Der AfD-Abgeordnete Stefan Möller unterstreicht, dass der Ausschuss speziell die „Machenschaften“ von Kramer sowie des Thüringer Innenministers Georg Maier (SPD) beleuchten soll. Dies geschieht vor dem Hintergrund, dass ein Untersuchungsausschuss gemäß den Landtagsregeln von mindestens einem Fünftel der Abgeordneten gefordert werden muss. Die AfD hat durch die Landtagswahl im September 2024, bei der sie zur stärksten Kraft im Parlament wurde, die notwendige Anzahl an Sitzen erreicht.

Politische Reaktionen

Linke-Abgeordnete Katharina König-Preuss hingegen kündigte an, die Gelegenheit zu nutzen, um über die Gefährlichkeit der AfD aufzuklären. Dies zeugt von einer breiten politischen Debatte über den Einfluss und die ideologischen Ansichten der AfD, die in der Vergangenheit immer wieder in der Diskussion standen.

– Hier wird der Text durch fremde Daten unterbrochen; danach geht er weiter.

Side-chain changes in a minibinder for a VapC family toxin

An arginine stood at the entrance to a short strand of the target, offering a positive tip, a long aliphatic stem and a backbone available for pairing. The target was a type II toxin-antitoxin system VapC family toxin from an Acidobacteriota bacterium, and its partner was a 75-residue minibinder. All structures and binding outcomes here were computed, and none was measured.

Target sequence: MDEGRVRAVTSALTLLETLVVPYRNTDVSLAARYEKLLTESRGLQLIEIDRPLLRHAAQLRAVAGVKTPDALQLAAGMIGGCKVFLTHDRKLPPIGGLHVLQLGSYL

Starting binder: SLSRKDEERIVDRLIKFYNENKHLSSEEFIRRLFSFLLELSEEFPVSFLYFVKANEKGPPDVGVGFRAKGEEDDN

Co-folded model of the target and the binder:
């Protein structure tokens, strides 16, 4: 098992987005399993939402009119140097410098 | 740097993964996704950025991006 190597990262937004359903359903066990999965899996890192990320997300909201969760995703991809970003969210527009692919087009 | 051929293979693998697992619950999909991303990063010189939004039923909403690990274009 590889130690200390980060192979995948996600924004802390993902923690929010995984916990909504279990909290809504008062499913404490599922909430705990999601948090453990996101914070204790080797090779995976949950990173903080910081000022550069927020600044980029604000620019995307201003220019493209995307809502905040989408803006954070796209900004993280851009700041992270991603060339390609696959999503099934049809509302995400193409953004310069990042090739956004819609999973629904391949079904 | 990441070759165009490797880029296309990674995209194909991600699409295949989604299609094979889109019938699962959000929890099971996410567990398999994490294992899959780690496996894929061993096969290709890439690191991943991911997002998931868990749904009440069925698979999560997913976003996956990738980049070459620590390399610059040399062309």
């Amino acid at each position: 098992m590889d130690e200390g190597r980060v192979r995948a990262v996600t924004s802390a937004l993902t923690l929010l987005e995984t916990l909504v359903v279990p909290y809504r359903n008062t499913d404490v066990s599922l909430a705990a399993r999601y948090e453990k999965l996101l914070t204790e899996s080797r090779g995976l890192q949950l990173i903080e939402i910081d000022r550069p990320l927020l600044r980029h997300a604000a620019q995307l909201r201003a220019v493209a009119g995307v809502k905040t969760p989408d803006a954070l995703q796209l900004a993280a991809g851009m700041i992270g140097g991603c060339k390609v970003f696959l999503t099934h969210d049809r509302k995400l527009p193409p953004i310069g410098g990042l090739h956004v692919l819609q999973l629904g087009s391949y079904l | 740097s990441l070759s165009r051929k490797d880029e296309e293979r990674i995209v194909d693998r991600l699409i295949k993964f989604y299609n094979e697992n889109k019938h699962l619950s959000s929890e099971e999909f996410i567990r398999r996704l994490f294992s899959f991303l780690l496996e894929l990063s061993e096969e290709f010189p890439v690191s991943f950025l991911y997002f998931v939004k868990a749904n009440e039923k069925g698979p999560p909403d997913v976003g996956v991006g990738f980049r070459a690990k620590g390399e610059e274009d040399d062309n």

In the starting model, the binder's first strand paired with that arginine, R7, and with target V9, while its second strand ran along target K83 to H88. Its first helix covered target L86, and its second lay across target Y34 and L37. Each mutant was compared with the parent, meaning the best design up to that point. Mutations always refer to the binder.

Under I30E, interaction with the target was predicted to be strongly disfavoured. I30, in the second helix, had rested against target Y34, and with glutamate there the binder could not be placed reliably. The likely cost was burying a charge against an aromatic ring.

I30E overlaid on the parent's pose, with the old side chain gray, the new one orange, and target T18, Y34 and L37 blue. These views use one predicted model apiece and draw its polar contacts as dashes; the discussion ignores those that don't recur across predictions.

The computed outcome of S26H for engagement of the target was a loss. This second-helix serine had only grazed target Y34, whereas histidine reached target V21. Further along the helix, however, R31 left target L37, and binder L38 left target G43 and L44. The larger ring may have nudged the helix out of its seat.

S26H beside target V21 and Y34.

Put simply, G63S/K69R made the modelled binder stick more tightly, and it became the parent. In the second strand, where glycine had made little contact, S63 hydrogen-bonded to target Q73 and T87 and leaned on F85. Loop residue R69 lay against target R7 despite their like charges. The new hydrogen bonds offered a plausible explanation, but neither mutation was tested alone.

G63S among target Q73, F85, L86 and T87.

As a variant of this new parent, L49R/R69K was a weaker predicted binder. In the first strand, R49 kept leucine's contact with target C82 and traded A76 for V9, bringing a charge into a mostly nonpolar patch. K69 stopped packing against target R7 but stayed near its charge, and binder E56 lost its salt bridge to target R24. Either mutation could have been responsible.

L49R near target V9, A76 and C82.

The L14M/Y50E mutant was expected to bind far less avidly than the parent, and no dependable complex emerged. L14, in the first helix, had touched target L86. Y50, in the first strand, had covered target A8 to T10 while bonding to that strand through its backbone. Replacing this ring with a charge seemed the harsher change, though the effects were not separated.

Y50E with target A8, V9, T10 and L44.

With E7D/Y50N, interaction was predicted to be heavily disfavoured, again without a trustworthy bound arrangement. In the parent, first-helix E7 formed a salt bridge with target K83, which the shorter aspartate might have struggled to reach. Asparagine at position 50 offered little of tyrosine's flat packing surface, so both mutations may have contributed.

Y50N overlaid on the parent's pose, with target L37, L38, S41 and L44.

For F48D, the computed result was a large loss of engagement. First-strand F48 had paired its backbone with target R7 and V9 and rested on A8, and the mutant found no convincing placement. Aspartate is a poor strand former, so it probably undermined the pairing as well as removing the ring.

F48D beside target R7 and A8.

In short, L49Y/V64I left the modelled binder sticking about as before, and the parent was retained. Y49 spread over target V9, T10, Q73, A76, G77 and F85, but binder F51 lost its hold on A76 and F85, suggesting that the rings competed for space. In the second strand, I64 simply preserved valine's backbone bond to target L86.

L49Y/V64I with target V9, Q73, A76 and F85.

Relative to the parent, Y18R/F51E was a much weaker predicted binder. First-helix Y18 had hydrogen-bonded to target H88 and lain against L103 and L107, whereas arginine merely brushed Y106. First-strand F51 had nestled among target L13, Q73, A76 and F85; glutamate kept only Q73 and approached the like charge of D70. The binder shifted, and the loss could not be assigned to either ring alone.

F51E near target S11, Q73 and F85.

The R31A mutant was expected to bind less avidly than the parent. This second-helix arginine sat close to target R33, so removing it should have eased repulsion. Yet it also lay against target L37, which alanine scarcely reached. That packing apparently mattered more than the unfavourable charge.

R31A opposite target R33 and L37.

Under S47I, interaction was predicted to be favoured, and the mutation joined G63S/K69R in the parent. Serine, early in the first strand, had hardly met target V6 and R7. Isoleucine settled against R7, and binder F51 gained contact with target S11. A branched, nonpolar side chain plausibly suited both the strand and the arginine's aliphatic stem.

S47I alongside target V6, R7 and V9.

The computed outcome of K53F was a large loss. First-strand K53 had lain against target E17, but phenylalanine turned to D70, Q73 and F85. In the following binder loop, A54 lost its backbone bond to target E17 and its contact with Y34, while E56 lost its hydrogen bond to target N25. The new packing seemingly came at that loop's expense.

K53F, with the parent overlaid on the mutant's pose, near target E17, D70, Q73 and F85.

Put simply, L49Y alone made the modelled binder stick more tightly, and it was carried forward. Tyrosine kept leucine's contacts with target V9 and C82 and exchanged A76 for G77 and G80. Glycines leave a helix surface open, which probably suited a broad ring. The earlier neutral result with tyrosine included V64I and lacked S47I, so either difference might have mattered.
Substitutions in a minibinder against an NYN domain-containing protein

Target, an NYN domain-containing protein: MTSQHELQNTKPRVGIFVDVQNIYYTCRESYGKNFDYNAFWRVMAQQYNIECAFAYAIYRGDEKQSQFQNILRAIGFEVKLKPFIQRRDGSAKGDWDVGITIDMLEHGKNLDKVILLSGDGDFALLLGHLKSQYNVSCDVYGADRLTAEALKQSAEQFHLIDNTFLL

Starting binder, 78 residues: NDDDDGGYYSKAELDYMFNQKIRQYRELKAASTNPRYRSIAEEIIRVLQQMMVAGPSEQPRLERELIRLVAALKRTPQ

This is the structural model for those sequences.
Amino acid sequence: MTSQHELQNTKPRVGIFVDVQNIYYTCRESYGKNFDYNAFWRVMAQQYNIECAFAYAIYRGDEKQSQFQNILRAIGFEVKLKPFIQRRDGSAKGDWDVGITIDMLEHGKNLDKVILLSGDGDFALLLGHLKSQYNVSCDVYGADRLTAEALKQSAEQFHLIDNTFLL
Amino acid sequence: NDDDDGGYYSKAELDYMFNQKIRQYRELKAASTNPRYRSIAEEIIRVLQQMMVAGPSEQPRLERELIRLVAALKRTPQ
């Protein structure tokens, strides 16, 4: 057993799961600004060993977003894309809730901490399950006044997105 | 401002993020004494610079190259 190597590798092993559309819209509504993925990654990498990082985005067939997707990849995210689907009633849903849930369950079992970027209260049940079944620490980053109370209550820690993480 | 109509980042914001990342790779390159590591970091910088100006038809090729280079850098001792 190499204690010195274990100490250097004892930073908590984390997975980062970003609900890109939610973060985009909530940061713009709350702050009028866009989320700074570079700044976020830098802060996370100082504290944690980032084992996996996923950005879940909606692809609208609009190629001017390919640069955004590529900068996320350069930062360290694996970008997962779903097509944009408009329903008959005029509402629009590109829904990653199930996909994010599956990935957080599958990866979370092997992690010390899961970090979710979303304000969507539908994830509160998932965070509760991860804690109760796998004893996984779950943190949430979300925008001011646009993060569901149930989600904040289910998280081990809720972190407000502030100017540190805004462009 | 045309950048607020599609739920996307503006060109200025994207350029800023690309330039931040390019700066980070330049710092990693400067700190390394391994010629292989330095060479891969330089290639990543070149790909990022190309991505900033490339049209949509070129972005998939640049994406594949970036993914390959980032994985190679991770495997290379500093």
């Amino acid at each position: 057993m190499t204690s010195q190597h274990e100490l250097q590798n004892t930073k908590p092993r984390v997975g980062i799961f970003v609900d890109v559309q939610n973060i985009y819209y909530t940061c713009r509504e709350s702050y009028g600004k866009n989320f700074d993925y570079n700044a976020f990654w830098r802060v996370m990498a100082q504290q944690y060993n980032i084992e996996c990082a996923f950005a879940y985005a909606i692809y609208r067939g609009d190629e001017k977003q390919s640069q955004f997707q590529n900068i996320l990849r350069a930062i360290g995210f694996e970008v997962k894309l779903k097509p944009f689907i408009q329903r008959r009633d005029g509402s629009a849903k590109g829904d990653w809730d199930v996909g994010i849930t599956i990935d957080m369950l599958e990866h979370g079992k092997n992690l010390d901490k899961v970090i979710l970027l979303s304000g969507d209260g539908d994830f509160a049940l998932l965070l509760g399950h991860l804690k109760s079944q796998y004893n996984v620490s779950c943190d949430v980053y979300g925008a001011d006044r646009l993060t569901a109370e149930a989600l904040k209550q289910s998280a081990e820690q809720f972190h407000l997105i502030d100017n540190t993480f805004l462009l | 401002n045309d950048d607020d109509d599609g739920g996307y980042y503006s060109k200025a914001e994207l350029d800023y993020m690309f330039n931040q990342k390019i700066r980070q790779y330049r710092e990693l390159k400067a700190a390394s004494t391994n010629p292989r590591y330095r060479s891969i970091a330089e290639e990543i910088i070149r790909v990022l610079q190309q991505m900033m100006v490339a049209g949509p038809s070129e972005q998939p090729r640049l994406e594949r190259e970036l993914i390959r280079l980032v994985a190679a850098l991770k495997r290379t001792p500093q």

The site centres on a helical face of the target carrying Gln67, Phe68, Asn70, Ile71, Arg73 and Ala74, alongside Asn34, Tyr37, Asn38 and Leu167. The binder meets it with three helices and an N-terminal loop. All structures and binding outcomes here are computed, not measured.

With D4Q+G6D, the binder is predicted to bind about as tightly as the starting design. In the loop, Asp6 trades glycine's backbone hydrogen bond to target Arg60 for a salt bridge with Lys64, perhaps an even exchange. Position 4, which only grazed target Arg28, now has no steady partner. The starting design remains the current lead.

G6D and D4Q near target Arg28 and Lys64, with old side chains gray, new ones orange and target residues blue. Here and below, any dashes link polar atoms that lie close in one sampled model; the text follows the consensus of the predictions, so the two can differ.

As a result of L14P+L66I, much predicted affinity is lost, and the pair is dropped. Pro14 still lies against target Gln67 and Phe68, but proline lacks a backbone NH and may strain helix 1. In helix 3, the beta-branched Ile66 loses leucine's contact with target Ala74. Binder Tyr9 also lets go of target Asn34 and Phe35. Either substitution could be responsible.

Gesetzesänderungen im Kontext des Verfassungsschutzes

Zusätzlich zu den aktuellen Entwicklungen rund um den Untersuchungsausschuss hat der Thüringer Landtag kürzlich zwei Gesetzesänderungen verabschiedet. Diese beinhalten, dass seitdem eine einfache Mehrheit ausreicht, um Mitglieder der parlamentarischen Kontrollkommission und der G10-Kommission zu wählen. Diese Gremien spielen eine entscheidende Rolle bei der Kontrolle des Verfassungsschutzes und der Überwachung von dessen Aktivitäten, einschließlich der Genehmigung von Überwachungsmaßnahmen.

Die Änderungen, die ohne Unterstützung der AfD von den Fraktionen CDU, BSW, Linke und SPD angenommen wurden, zielen darauf ab, eine Blockade durch die AfD bei der Besetzung dieser wichtigen Gremien zu verhindern. Die AfD strebt jedoch eine Vertretung in diesen Gremien an, was von den anderen Fraktionen abgelehnt wird, da die Partei selbst unter Beobachtung steht.

Der Untersuchungsausschuss zur Arbeit des Inlandsgeheimdienstes wird als eine bedeutende Entwicklung im politischen Klima Thüringens angesehen, die zeigt, wie angespannt das Verhältnis zwischen der AfD und den anderen politischen Kräften ist. Die bevorstehenden Debatten im Parlament, einschließlich der Fragen zur Geschäftsordnung und der Wahl des Alterspräsidenten, dürften diese Spannungen weiter verstärken.